*** DATASET EXCERPTS ***

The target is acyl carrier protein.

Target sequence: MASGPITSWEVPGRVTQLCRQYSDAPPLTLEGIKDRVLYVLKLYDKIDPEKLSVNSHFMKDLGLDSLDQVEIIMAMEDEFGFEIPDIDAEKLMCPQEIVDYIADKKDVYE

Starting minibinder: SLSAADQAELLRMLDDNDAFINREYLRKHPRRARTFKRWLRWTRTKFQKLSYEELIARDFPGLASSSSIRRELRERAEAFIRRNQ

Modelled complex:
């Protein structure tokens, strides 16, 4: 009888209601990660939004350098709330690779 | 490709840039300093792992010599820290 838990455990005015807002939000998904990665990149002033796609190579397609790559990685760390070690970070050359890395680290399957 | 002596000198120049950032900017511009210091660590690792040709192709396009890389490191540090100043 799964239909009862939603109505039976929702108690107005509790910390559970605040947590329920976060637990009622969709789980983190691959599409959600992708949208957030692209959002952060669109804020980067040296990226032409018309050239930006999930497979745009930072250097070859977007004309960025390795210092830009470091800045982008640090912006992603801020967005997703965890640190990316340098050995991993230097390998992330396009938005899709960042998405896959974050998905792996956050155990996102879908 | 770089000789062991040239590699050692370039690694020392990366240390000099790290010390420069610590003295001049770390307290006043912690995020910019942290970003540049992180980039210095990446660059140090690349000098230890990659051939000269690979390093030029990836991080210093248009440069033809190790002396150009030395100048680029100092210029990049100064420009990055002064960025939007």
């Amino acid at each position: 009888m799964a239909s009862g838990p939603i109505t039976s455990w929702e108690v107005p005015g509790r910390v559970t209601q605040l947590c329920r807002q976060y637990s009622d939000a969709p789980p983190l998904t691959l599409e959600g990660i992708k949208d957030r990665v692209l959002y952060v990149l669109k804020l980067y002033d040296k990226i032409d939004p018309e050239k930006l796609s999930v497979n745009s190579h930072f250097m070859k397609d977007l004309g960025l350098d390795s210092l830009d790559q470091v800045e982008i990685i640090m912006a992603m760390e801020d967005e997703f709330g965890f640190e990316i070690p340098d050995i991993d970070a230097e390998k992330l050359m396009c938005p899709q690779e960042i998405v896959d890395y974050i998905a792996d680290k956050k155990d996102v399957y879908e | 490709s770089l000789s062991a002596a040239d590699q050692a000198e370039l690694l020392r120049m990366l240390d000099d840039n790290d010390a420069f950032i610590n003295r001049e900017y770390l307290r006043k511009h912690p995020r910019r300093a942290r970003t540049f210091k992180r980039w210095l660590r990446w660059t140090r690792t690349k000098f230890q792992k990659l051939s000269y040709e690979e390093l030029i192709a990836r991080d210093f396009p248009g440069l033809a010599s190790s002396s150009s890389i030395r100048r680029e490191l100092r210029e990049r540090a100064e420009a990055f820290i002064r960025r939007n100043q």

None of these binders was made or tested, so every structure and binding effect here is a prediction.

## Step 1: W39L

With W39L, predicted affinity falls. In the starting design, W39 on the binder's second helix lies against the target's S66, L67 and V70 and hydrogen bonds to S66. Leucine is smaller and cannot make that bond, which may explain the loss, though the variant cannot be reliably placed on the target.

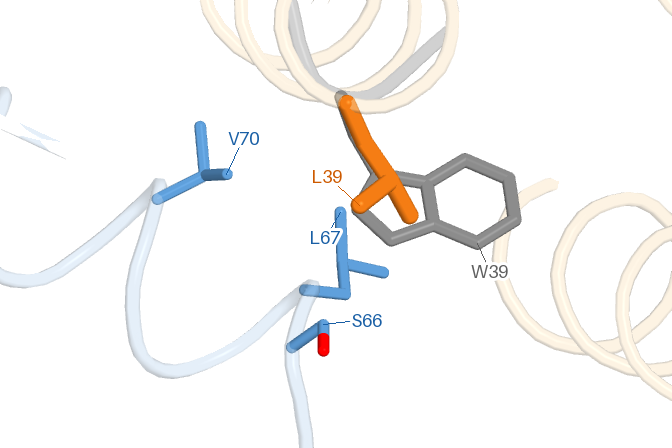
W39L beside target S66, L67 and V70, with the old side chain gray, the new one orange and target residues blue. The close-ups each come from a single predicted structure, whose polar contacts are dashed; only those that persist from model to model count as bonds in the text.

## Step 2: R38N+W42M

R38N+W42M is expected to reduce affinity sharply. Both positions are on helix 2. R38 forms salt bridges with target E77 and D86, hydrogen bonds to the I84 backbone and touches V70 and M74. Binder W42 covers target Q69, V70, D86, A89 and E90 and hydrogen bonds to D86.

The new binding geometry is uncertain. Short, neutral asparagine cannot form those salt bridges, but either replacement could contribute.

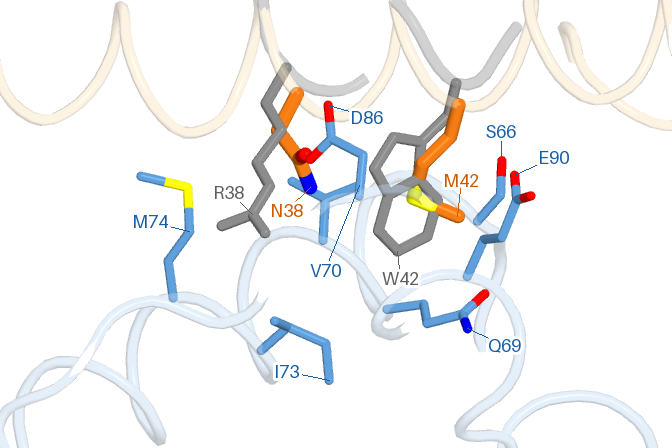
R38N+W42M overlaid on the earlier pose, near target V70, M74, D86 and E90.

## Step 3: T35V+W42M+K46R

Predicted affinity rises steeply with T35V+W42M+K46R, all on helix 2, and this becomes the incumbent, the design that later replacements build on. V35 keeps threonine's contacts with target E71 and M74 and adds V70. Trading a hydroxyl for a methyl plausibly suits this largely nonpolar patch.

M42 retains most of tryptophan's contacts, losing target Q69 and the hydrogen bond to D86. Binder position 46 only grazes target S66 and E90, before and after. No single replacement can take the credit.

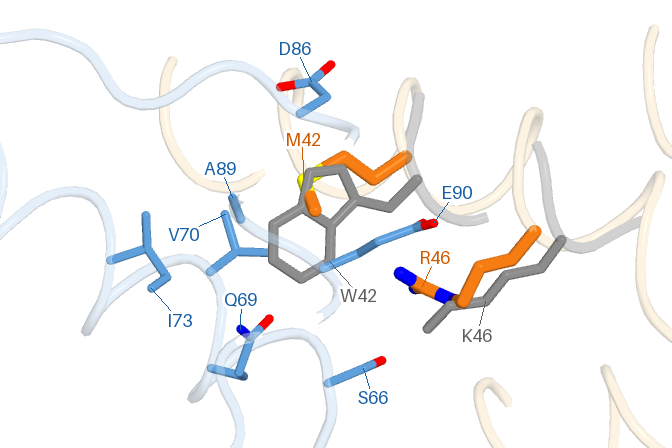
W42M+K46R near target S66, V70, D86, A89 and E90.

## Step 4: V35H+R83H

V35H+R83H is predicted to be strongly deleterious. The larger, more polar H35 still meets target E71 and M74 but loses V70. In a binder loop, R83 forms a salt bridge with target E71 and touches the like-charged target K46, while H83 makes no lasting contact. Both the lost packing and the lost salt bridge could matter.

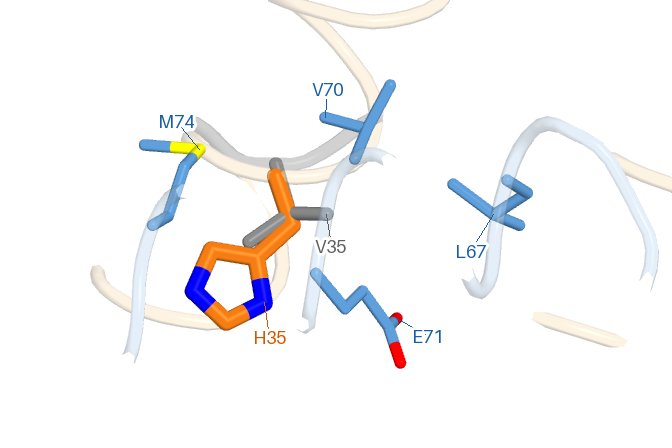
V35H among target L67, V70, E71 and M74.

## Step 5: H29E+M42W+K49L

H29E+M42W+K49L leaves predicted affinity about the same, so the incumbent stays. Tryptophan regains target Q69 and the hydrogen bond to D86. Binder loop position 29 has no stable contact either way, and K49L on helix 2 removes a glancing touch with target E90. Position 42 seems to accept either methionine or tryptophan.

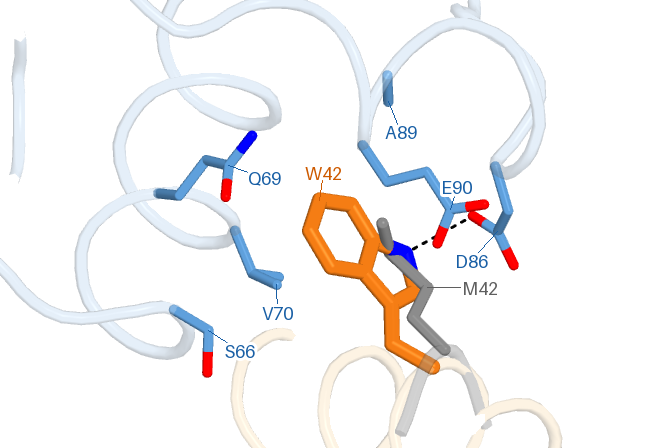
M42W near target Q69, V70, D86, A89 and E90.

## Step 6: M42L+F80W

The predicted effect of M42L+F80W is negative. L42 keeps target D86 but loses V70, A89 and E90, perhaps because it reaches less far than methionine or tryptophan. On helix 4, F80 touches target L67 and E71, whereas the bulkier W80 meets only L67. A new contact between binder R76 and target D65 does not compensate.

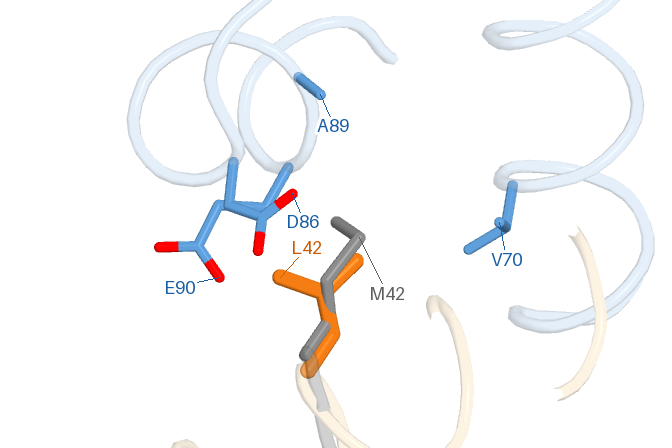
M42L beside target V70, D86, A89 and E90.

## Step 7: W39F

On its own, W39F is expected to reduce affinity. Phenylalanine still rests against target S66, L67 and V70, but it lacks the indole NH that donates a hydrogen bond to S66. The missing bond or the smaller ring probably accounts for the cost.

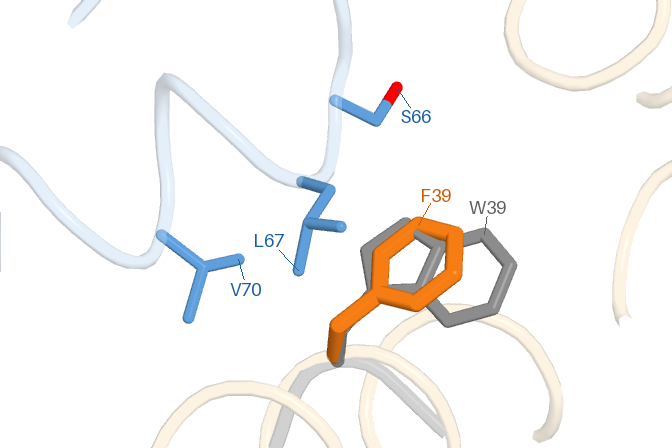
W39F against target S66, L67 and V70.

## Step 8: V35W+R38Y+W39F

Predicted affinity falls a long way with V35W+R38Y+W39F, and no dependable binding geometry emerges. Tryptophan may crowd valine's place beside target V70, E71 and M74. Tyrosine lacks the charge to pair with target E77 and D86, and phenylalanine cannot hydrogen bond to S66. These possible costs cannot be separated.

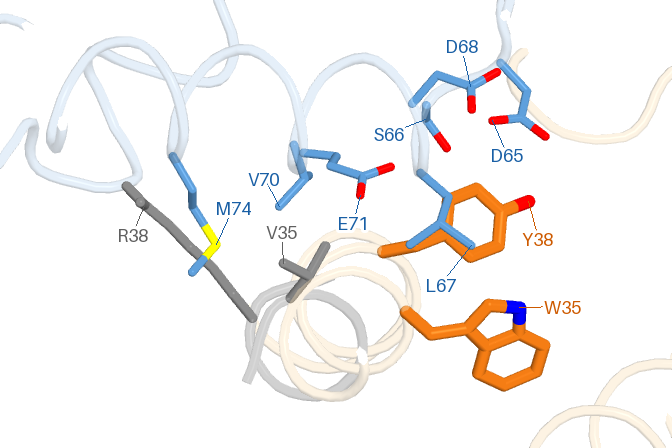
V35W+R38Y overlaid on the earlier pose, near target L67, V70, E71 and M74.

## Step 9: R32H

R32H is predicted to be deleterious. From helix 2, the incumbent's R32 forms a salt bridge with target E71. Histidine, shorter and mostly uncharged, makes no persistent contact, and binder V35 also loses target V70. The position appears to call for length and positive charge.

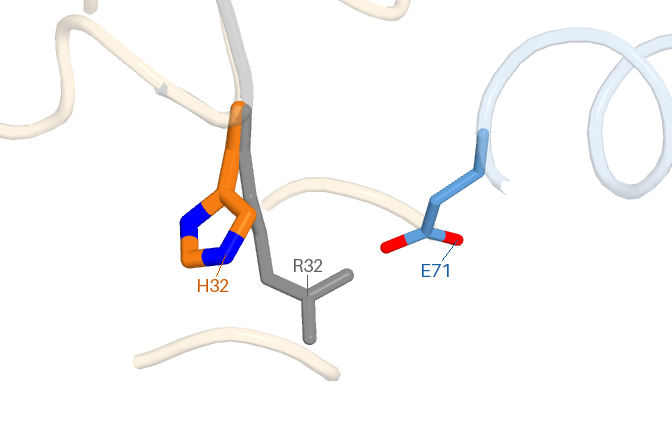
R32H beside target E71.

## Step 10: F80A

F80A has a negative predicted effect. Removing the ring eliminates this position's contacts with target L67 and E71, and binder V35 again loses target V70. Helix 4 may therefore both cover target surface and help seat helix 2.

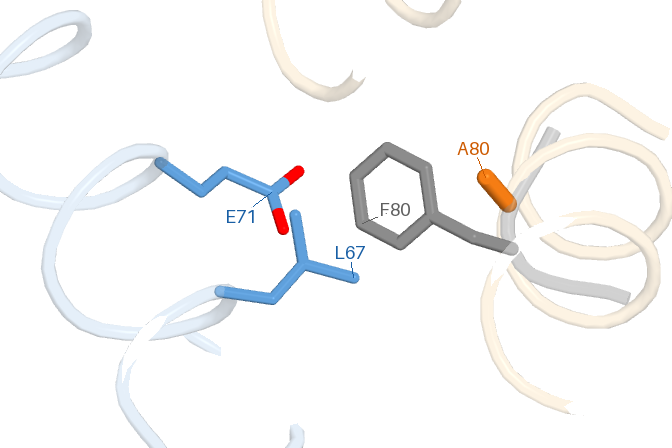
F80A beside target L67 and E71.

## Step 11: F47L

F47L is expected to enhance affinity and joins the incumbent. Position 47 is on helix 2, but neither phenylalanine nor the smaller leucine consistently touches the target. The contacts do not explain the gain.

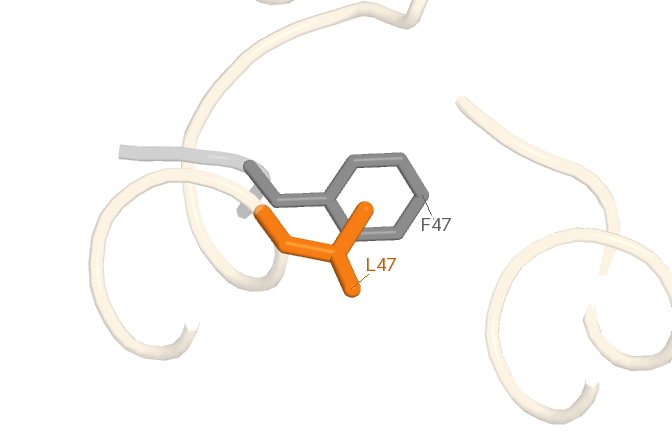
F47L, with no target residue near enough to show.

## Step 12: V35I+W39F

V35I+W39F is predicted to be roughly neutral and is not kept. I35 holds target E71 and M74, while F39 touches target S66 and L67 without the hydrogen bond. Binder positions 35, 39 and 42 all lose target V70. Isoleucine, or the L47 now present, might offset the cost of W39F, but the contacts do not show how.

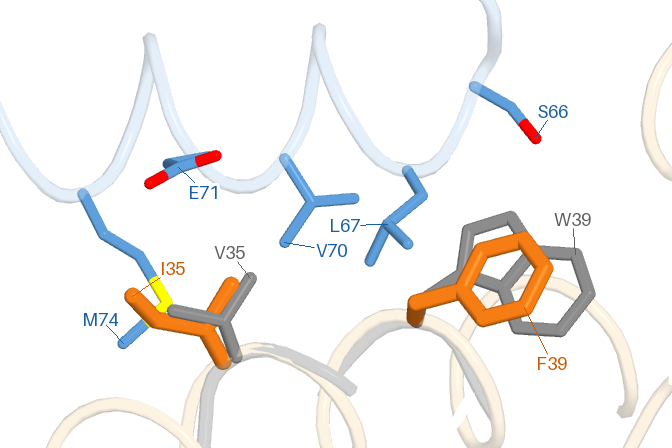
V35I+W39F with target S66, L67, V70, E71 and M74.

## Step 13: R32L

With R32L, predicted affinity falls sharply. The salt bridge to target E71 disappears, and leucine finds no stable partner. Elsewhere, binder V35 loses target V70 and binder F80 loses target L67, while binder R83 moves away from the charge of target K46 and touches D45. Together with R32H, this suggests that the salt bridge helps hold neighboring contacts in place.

*** End of DATASET EXCERPTS ***

In the listing above, find the line containing "V35H+R83H is predicted". Output it and every line after it up to and including the line containing "## Step 5: H29E+M42W+K49L", exactly, but skip the pictures.

V35H+R83H is predicted to be strongly deleterious. The larger, more polar H35 still meets target E71 and M74 but loses V70. In a binder loop, R83 forms a salt bridge with target E71 and touches the like-charged target K46, while H83 makes no lasting contact. Both the lost packing and the lost salt bridge could matter.

V35H among target L67, V70, E71 and M74.

## Step 5: H29E+M42W+K49L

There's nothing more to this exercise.